(Dataset excerpts)

-=-=-

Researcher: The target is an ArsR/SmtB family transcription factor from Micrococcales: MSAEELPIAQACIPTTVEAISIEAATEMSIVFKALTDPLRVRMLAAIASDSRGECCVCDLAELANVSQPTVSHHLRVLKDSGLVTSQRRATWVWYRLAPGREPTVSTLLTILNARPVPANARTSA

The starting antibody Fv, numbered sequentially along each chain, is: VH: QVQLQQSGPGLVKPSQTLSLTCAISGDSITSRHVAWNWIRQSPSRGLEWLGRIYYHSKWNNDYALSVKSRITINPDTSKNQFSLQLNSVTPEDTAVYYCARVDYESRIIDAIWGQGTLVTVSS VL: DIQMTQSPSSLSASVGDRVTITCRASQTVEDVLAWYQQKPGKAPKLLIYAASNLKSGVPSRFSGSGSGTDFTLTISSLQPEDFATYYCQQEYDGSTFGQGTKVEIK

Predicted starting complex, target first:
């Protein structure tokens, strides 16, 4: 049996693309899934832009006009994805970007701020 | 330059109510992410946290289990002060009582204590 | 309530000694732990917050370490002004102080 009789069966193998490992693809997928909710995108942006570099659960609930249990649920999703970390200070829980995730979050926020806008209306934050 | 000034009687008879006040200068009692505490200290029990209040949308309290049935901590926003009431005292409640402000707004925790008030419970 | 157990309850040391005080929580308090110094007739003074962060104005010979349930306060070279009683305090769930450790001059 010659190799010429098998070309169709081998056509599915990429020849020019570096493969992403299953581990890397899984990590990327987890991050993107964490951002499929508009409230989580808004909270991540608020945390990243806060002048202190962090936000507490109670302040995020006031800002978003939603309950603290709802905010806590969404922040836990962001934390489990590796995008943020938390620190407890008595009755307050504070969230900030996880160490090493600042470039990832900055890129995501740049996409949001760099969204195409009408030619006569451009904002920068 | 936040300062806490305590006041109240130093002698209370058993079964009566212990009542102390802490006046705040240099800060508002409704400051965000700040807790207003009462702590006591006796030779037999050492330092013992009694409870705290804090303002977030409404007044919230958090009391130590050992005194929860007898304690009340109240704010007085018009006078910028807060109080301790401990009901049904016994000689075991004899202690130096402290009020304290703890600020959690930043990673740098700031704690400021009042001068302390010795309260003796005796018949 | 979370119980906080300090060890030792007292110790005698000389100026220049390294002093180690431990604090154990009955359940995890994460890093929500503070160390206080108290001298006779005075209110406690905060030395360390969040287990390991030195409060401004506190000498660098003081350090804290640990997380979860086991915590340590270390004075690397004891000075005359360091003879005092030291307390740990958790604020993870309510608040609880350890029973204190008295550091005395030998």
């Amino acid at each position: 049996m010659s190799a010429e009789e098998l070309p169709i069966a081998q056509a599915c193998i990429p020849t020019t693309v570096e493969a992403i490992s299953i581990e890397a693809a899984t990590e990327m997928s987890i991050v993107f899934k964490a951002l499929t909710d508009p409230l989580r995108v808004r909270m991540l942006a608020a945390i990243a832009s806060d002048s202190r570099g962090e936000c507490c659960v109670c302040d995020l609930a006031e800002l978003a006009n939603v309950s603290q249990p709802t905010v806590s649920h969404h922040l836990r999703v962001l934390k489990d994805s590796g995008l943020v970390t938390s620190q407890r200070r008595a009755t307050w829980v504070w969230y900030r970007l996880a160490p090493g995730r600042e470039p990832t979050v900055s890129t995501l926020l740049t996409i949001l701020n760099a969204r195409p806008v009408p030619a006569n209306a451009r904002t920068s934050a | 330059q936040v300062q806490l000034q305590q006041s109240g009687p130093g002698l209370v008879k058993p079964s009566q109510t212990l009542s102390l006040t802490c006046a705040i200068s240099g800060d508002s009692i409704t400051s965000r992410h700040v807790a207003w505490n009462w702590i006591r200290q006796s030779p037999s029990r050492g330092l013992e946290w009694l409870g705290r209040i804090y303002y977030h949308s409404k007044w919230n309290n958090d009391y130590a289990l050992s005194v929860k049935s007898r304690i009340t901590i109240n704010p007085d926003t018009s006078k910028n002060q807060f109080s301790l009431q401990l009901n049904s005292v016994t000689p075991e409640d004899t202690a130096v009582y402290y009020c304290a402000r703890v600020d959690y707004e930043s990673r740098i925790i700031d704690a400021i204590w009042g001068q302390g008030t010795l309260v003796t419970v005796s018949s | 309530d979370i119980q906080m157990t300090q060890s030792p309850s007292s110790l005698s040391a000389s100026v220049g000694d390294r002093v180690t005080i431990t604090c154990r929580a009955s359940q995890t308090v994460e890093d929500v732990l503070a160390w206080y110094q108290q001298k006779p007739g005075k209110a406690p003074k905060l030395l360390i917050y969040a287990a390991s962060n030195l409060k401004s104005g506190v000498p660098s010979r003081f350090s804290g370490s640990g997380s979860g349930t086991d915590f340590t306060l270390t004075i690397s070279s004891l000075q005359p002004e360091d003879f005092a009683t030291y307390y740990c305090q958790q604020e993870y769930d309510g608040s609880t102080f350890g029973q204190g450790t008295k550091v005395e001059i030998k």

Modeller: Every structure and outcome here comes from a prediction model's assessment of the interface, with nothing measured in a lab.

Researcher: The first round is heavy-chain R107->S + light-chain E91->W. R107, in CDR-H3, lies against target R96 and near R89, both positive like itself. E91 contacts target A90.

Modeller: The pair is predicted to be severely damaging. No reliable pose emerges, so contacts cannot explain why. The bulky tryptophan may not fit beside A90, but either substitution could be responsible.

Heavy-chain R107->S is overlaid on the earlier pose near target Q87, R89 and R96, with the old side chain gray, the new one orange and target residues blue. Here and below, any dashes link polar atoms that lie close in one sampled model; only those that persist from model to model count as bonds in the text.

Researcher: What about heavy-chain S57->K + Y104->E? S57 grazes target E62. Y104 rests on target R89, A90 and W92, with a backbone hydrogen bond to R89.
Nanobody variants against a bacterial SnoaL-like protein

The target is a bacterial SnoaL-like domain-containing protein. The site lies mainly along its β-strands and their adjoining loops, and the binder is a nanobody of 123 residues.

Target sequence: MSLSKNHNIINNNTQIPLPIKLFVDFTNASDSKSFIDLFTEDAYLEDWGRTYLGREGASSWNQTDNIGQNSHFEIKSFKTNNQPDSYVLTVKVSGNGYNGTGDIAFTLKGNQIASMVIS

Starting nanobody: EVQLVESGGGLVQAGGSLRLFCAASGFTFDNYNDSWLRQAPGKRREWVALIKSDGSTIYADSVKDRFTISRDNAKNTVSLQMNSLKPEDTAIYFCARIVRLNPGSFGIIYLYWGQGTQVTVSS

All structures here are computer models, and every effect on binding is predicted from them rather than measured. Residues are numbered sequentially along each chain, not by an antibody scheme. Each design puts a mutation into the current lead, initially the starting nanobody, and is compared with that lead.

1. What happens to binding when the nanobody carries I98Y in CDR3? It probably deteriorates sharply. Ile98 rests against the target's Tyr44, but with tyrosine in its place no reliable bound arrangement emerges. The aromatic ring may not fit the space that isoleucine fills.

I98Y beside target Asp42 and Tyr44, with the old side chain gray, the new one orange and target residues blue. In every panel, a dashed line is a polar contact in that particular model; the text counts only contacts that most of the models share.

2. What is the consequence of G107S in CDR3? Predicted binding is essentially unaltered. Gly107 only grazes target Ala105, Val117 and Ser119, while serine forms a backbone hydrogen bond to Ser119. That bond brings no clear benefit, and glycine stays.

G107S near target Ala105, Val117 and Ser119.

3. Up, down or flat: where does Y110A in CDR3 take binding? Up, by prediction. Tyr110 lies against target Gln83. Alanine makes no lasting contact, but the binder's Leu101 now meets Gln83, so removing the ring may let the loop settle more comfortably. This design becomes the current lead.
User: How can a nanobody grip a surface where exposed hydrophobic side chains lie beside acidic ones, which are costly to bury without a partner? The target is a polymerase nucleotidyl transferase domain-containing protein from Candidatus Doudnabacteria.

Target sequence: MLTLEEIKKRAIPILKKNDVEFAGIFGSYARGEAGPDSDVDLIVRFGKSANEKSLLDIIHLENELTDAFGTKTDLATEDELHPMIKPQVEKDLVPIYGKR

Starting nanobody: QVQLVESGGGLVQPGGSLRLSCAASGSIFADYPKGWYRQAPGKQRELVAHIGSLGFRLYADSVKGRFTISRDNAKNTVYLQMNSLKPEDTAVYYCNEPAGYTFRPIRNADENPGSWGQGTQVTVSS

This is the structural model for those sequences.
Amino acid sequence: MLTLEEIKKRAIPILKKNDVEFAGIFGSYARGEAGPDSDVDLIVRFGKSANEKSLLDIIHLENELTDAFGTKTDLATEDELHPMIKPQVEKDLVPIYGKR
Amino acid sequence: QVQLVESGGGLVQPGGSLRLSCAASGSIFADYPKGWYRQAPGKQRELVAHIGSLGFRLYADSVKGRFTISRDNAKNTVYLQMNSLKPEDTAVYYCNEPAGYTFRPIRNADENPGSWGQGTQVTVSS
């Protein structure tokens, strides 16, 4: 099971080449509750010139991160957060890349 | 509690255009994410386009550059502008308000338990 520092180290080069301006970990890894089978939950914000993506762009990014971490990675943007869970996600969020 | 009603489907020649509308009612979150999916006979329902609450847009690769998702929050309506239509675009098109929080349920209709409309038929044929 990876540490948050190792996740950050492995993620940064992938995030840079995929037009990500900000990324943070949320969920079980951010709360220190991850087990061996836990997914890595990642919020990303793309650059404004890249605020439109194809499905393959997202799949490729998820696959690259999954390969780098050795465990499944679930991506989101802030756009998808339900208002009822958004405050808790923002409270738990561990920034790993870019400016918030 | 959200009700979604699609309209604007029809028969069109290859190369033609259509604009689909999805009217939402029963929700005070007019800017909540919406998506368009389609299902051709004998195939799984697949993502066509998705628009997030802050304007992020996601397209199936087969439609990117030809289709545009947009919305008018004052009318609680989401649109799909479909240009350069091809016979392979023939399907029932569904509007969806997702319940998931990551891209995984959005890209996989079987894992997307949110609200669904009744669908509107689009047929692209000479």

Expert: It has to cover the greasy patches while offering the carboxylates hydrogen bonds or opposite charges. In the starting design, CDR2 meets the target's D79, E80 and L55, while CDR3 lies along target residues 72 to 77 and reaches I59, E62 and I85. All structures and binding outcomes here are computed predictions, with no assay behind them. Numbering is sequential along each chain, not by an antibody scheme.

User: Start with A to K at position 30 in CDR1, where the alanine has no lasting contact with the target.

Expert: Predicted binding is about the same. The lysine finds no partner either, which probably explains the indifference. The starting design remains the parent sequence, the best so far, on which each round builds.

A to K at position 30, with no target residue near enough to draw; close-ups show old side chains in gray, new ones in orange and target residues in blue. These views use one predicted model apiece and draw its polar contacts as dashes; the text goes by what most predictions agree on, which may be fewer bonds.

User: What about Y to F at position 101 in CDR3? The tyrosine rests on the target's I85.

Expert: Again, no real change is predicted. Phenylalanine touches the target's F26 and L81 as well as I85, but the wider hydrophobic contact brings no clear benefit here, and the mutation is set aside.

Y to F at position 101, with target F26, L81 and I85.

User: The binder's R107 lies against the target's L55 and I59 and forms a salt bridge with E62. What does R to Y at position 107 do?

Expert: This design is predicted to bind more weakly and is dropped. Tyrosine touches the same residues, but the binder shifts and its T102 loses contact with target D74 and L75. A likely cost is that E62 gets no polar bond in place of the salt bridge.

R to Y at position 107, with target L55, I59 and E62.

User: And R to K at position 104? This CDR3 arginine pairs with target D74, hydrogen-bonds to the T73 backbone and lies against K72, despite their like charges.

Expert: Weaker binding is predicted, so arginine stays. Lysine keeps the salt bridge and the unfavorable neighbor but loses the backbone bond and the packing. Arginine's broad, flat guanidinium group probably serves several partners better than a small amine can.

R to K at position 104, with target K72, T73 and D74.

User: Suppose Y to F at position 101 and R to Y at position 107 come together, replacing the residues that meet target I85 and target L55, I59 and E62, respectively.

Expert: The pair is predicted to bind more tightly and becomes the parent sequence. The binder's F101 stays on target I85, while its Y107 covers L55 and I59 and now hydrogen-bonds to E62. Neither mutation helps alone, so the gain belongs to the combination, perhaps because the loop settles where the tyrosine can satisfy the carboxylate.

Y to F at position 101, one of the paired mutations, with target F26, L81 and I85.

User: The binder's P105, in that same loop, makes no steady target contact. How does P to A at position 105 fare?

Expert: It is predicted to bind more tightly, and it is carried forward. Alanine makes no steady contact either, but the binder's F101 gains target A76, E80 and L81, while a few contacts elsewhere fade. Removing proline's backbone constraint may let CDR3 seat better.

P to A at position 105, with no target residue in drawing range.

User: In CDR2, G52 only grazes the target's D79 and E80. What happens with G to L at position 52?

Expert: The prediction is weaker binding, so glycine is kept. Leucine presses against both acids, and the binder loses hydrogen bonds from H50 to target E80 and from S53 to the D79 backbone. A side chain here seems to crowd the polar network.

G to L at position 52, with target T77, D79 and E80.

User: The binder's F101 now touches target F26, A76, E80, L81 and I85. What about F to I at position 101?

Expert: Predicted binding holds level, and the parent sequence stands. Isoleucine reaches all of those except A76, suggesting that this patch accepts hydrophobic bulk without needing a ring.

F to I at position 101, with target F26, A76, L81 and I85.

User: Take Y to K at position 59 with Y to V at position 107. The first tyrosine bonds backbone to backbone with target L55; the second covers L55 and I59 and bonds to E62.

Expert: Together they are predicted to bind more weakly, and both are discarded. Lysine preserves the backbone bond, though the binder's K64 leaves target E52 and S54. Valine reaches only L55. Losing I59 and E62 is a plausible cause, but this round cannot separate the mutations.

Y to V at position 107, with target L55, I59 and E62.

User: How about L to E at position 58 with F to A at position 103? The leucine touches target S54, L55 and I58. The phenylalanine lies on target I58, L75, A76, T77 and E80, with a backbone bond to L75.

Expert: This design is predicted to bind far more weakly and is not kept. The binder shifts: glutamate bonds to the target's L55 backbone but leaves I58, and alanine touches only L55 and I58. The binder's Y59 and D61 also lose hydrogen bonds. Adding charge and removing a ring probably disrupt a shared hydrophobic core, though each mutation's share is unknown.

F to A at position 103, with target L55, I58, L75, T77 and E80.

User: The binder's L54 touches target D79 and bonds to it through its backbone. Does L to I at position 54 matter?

-=-=-

YOUR TASK ▸ Look through the entries above and copy each line that has "both" in it.

TASK RESPONSE ▸
Researcher: The first round is heavy-chain R107->S + light-chain E91->W. R107, in CDR-H3, lies against target R96 and near R89, both positive like itself. E91 contacts target A90.
Expert: The prediction is weaker binding, so glycine is kept. Leucine presses against both acids, and the binder loses hydrogen bonds from H50 to target E80 and from S53 to the D79 backbone. A side chain here seems to crowd the polar network.
Expert: Together they are predicted to bind more weakly, and both are discarded. Lysine preserves the backbone bond, though the binder's K64 leaves target E52 and S54. Valine reaches only L55. Losing I59 and E62 is a plausible cause, but this round cannot separate the mutations.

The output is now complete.